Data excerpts
..........
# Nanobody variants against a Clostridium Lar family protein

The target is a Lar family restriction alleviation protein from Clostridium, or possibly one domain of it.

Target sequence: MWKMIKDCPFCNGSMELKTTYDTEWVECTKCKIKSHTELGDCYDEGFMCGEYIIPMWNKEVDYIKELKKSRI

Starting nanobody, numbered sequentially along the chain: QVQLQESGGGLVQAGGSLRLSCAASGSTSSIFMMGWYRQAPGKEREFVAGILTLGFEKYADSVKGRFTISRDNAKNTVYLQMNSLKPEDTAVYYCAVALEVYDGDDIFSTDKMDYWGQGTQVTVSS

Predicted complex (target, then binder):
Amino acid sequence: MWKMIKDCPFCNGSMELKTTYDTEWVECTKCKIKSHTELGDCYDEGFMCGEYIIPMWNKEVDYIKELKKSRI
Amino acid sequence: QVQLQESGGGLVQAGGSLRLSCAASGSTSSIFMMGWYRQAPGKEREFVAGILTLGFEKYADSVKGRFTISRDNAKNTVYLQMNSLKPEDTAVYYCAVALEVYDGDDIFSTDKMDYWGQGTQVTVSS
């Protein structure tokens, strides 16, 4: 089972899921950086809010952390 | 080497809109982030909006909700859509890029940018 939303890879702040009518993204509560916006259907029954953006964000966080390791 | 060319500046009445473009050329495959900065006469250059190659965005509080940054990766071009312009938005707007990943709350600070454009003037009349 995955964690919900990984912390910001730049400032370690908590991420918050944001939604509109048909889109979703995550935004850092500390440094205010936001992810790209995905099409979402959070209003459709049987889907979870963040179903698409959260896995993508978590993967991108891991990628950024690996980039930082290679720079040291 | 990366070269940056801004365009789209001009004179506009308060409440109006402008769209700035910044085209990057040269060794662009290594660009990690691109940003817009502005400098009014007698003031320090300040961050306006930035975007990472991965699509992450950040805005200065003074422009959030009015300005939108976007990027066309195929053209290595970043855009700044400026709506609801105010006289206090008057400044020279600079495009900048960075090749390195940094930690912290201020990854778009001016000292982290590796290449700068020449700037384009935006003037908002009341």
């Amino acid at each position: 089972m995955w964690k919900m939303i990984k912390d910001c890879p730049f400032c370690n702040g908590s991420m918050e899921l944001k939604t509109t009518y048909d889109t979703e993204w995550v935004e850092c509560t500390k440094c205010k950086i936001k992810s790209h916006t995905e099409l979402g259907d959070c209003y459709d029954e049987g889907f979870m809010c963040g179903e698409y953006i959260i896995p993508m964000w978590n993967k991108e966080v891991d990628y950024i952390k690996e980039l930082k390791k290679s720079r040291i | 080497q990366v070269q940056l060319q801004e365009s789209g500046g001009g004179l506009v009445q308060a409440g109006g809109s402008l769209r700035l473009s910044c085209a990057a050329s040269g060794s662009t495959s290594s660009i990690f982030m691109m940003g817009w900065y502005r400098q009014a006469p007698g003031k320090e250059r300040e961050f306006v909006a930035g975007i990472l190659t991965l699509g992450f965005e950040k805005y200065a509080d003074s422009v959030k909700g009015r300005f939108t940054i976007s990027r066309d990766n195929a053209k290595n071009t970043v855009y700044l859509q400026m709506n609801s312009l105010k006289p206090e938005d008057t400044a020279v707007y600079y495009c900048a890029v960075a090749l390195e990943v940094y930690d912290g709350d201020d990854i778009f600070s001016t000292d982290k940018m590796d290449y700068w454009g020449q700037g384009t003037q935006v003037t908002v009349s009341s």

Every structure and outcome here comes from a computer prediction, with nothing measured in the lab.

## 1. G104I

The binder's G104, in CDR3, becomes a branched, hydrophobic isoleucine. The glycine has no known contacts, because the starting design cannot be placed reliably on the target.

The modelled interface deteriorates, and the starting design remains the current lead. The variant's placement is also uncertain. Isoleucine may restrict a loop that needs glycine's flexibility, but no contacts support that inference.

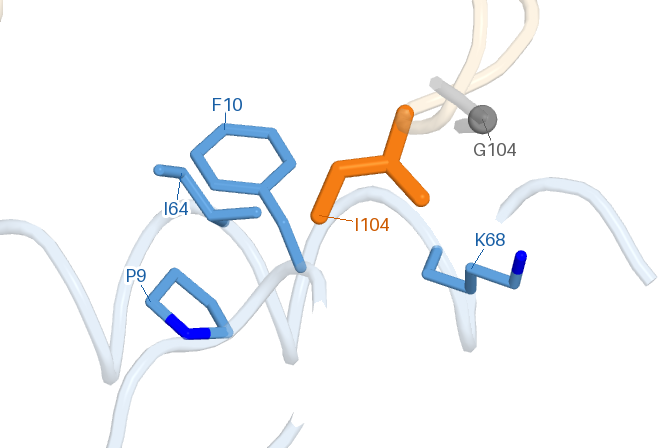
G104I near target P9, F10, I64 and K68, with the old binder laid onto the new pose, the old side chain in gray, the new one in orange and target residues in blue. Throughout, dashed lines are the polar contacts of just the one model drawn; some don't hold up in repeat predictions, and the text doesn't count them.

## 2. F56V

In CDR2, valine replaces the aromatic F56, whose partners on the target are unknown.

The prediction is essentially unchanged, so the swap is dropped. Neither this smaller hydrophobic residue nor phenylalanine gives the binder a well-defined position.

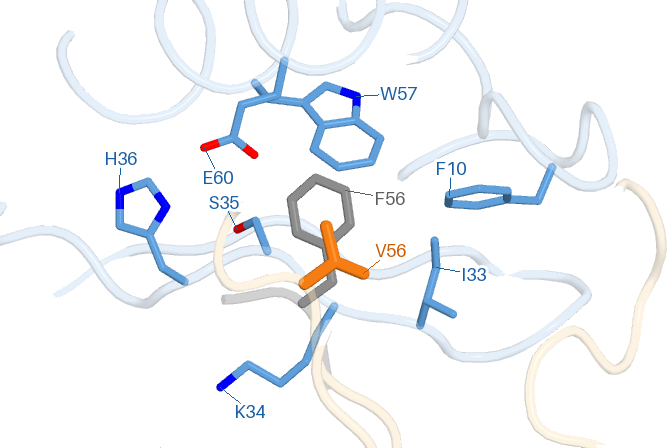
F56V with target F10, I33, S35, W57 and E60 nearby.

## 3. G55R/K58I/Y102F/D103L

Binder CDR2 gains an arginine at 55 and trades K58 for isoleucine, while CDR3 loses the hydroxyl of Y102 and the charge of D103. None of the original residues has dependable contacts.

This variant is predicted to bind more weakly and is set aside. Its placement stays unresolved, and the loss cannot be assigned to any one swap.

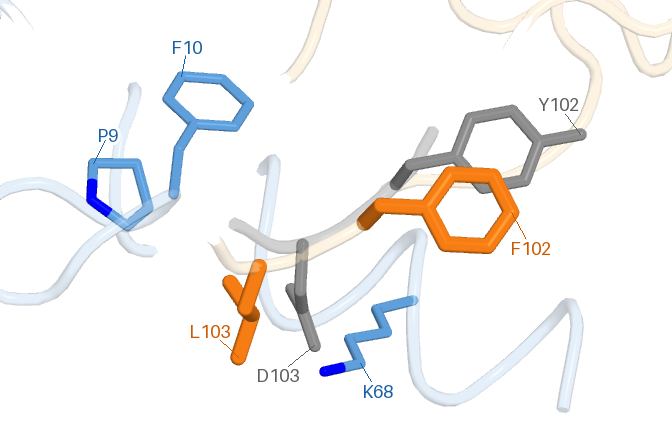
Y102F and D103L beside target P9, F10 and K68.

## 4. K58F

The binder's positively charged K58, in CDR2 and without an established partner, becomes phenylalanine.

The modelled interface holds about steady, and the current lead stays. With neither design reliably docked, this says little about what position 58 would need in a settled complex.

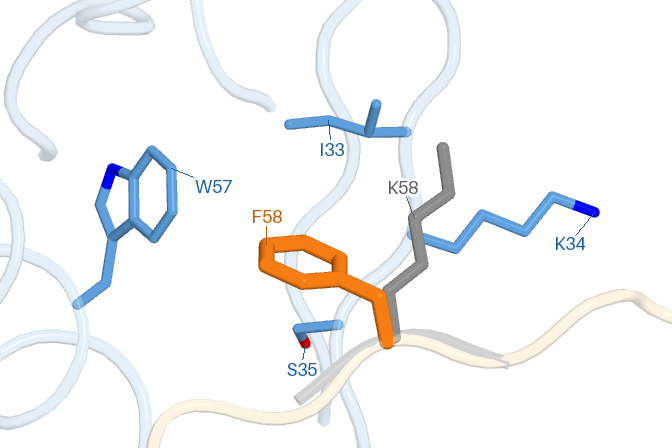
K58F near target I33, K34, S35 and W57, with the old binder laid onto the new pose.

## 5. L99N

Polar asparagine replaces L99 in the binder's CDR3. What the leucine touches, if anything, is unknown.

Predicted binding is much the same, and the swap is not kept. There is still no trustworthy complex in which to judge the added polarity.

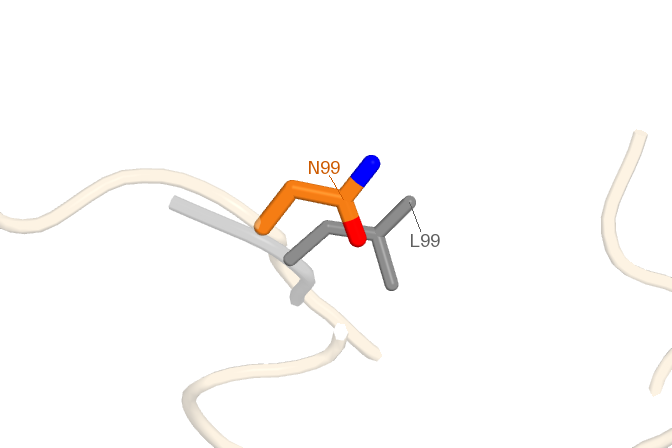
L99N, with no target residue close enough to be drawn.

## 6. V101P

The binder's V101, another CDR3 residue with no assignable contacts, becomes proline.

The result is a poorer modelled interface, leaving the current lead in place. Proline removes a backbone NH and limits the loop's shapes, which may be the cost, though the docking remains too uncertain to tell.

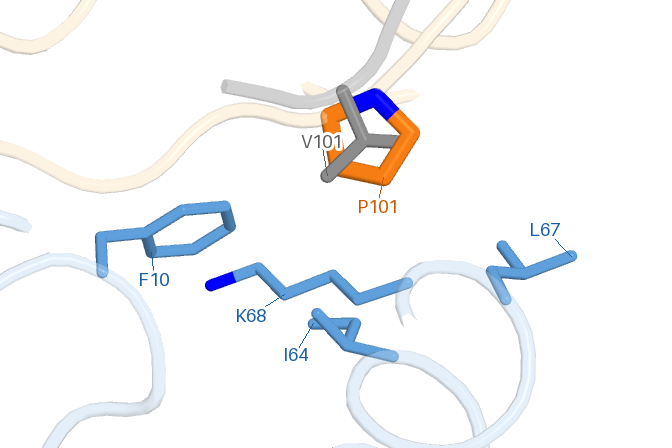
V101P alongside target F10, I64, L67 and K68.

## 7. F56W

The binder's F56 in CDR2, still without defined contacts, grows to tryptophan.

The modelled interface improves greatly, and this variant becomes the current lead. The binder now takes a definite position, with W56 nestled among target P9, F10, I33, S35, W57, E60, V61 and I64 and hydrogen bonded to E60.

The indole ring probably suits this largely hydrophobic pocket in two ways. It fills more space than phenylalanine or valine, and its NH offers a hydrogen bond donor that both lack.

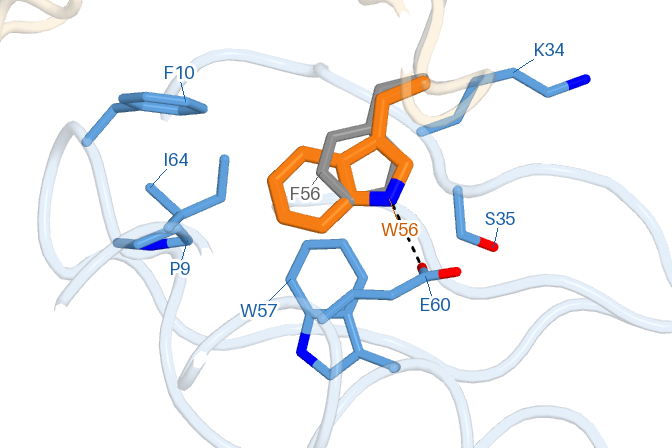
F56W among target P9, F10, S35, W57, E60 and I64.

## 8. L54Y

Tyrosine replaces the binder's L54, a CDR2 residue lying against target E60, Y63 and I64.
..........
An exact copy is needed of the stretch above that opens with the line containing "The prediction is" and closes with the line containing "The modelled interface improves"; the pictures are not part of it.

The prediction is essentially unchanged, so the swap is dropped. Neither this smaller hydrophobic residue nor phenylalanine gives the binder a well-defined position.

F56V with target F10, I33, S35, W57 and E60 nearby.

## 3. G55R/K58I/Y102F/D103L

Binder CDR2 gains an arginine at 55 and trades K58 for isoleucine, while CDR3 loses the hydroxyl of Y102 and the charge of D103. None of the original residues has dependable contacts.

This variant is predicted to bind more weakly and is set aside. Its placement stays unresolved, and the loss cannot be assigned to any one swap.

Y102F and D103L beside target P9, F10 and K68.

## 4. K58F

The binder's positively charged K58, in CDR2 and without an established partner, becomes phenylalanine.

The modelled interface holds about steady, and the current lead stays. With neither design reliably docked, this says little about what position 58 would need in a settled complex.

K58F near target I33, K34, S35 and W57, with the old binder laid onto the new pose.

## 5. L99N

Polar asparagine replaces L99 in the binder's CDR3. What the leucine touches, if anything, is unknown.

Predicted binding is much the same, and the swap is not kept. There is still no trustworthy complex in which to judge the added polarity.

L99N, with no target residue close enough to be drawn.

## 6. V101P

The binder's V101, another CDR3 residue with no assignable contacts, becomes proline.

The result is a poorer modelled interface, leaving the current lead in place. Proline removes a backbone NH and limits the loop's shapes, which may be the cost, though the docking remains too uncertain to tell.

V101P alongside target F10, I64, L67 and K68.

## 7. F56W

The binder's F56 in CDR2, still without defined contacts, grows to tryptophan.

The modelled interface improves greatly, and this variant becomes the current lead. The binder now takes a definite position, with W56 nestled among target P9, F10, I33, S35, W57, E60, V61 and I64 and hydrogen bonded to E60.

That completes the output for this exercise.